Pascal Riché (/fr/; born June 1962) is a French journalist, co-founder of Rue89 along with Arnaud Aubron, Laurent Mauriac, and Pierre Haski. He is currently the deputy editor of L'Obs (previously known as Le Nouvel Observateur).

== Life ==

Pascal Riché is a former alumnus of Sciences Po and of the Centre de formation des journalistes (CFJ) journalism school. He started his journalistic career in Ouest-France, the largest regional newspaper in France, and La Tribune de l'Economie, before joining Libération in 1989. There, he headed the economy service until 2000, when he was named Washington bureau chief (2000–2006).

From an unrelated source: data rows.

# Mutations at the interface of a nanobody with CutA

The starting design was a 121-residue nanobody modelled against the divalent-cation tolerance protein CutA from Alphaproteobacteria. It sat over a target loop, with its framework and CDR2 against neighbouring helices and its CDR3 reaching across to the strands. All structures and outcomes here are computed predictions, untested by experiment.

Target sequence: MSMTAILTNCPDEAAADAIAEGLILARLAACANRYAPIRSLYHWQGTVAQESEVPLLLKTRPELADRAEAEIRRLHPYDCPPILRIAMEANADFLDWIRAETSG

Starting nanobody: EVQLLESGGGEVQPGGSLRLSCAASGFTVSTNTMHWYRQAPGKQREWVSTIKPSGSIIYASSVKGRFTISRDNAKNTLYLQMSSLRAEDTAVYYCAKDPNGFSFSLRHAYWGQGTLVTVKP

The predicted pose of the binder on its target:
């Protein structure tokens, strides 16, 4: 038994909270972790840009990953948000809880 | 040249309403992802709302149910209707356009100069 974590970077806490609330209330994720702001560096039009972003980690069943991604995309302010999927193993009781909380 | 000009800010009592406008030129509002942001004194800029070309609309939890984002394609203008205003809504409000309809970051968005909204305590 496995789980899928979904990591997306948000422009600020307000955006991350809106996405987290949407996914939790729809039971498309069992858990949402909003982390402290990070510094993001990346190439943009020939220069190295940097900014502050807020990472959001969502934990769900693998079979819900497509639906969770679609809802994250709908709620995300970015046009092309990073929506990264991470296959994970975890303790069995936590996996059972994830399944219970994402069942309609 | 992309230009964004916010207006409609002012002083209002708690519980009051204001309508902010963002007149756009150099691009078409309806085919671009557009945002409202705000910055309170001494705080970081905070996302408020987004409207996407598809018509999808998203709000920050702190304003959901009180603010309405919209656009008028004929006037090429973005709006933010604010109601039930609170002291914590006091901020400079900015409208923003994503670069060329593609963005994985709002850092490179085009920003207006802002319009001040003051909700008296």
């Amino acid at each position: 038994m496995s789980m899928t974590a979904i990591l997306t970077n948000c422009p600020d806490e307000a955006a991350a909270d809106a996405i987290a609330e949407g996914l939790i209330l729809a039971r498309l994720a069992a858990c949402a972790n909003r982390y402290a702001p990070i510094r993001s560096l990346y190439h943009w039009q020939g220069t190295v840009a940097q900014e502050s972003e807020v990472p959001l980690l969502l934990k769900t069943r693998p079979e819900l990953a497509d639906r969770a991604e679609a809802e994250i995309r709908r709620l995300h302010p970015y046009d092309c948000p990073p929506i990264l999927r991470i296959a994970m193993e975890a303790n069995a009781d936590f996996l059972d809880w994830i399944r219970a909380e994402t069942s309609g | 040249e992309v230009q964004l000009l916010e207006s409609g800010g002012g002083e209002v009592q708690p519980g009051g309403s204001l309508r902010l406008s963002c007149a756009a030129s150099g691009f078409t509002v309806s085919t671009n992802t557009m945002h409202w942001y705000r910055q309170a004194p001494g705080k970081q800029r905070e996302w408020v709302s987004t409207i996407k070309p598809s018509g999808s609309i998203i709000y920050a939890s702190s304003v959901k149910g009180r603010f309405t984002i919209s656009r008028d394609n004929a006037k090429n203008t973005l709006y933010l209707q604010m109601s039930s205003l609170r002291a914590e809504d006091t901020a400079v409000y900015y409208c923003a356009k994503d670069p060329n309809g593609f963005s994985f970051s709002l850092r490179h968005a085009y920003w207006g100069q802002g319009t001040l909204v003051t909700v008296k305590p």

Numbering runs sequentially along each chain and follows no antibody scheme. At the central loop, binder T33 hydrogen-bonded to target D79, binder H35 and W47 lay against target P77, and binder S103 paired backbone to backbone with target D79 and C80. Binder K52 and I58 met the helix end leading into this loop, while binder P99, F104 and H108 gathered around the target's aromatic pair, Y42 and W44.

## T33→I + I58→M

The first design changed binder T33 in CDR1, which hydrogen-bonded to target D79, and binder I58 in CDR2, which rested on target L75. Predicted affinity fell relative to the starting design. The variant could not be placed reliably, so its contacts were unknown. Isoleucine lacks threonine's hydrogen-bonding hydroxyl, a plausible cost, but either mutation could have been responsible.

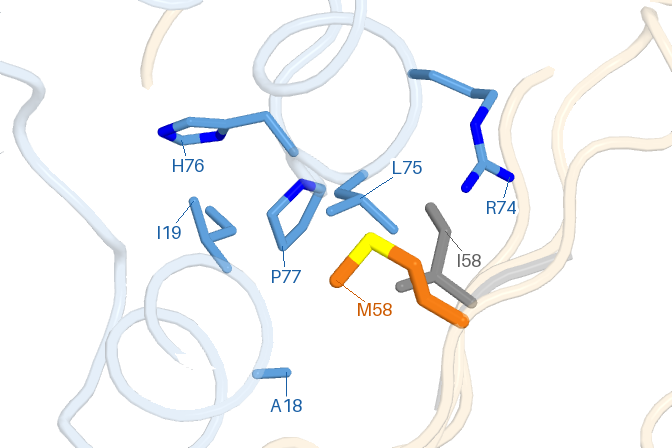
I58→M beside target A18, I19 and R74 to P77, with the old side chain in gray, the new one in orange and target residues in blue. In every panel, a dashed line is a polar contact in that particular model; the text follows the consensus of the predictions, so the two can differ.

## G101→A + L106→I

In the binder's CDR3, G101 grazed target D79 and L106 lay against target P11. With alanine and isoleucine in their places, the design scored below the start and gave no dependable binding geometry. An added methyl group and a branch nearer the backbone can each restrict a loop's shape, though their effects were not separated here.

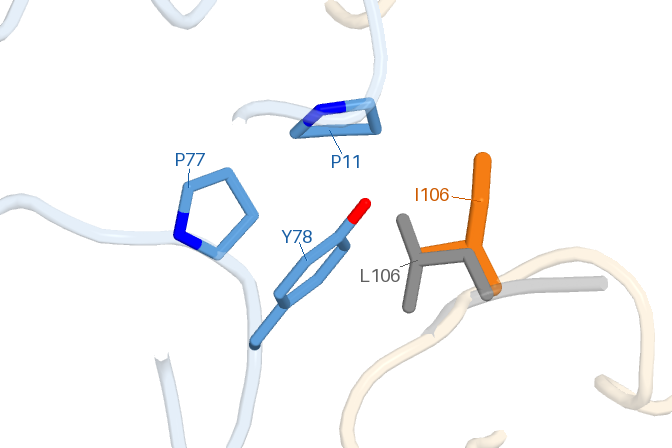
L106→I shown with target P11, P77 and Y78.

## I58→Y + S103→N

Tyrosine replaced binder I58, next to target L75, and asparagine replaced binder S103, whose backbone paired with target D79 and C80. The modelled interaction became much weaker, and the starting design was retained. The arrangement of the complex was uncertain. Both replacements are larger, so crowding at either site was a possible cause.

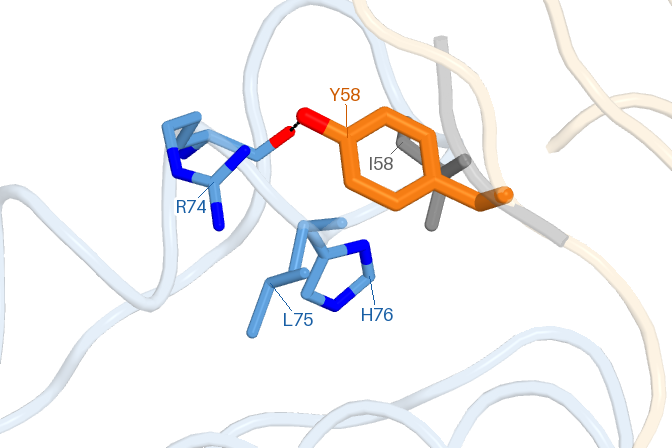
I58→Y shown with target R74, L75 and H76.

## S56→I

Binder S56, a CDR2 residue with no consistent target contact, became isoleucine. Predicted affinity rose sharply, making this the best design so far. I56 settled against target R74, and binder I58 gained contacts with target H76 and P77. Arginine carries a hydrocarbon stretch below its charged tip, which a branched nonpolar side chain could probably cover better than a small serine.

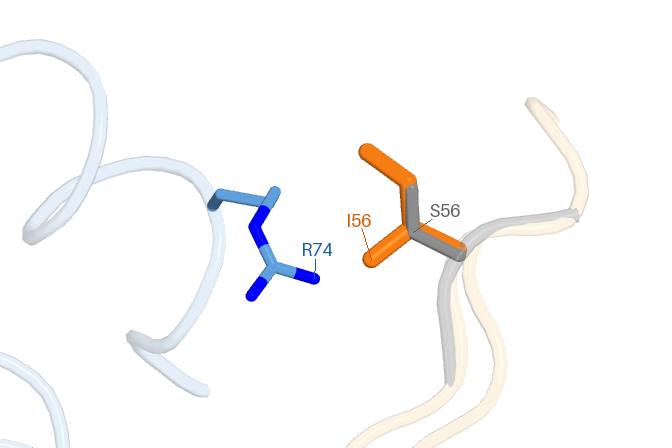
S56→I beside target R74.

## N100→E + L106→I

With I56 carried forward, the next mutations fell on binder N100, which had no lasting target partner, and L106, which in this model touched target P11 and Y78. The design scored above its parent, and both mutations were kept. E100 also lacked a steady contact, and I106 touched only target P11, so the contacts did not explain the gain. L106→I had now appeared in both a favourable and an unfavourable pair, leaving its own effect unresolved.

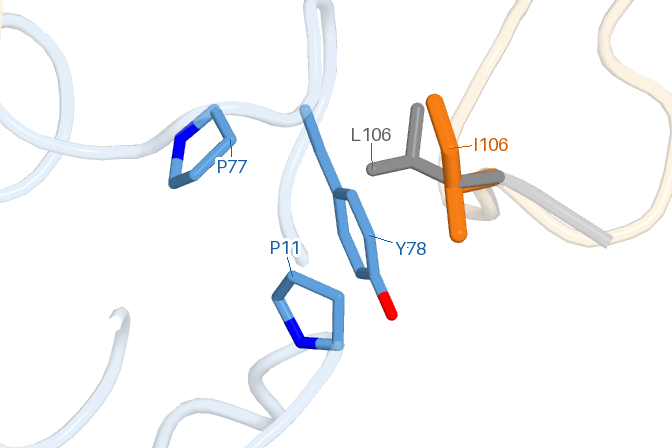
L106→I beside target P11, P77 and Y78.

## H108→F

He then became Op-ed editor of the daily.

Following the crisis at Libération, Riché resigned from his functions and co-founded the Internet newspaper Rue 89 in March 2007.

He also has been a columnist for several media : DS magazine, TPMCafe, France Culture, Radio Nova.

He is the son of the medievalist historian Pierre Riché.

==Bibliography==
He is the author of L'union monétaire de l'Europe, with Charles Wyplosz, and La Guerre de Sept ans, histoire secrète du franc fort 1989-1996 with Eric Aeschimann, which earned the 1997 Turgot Prize of the Best economic book of the year.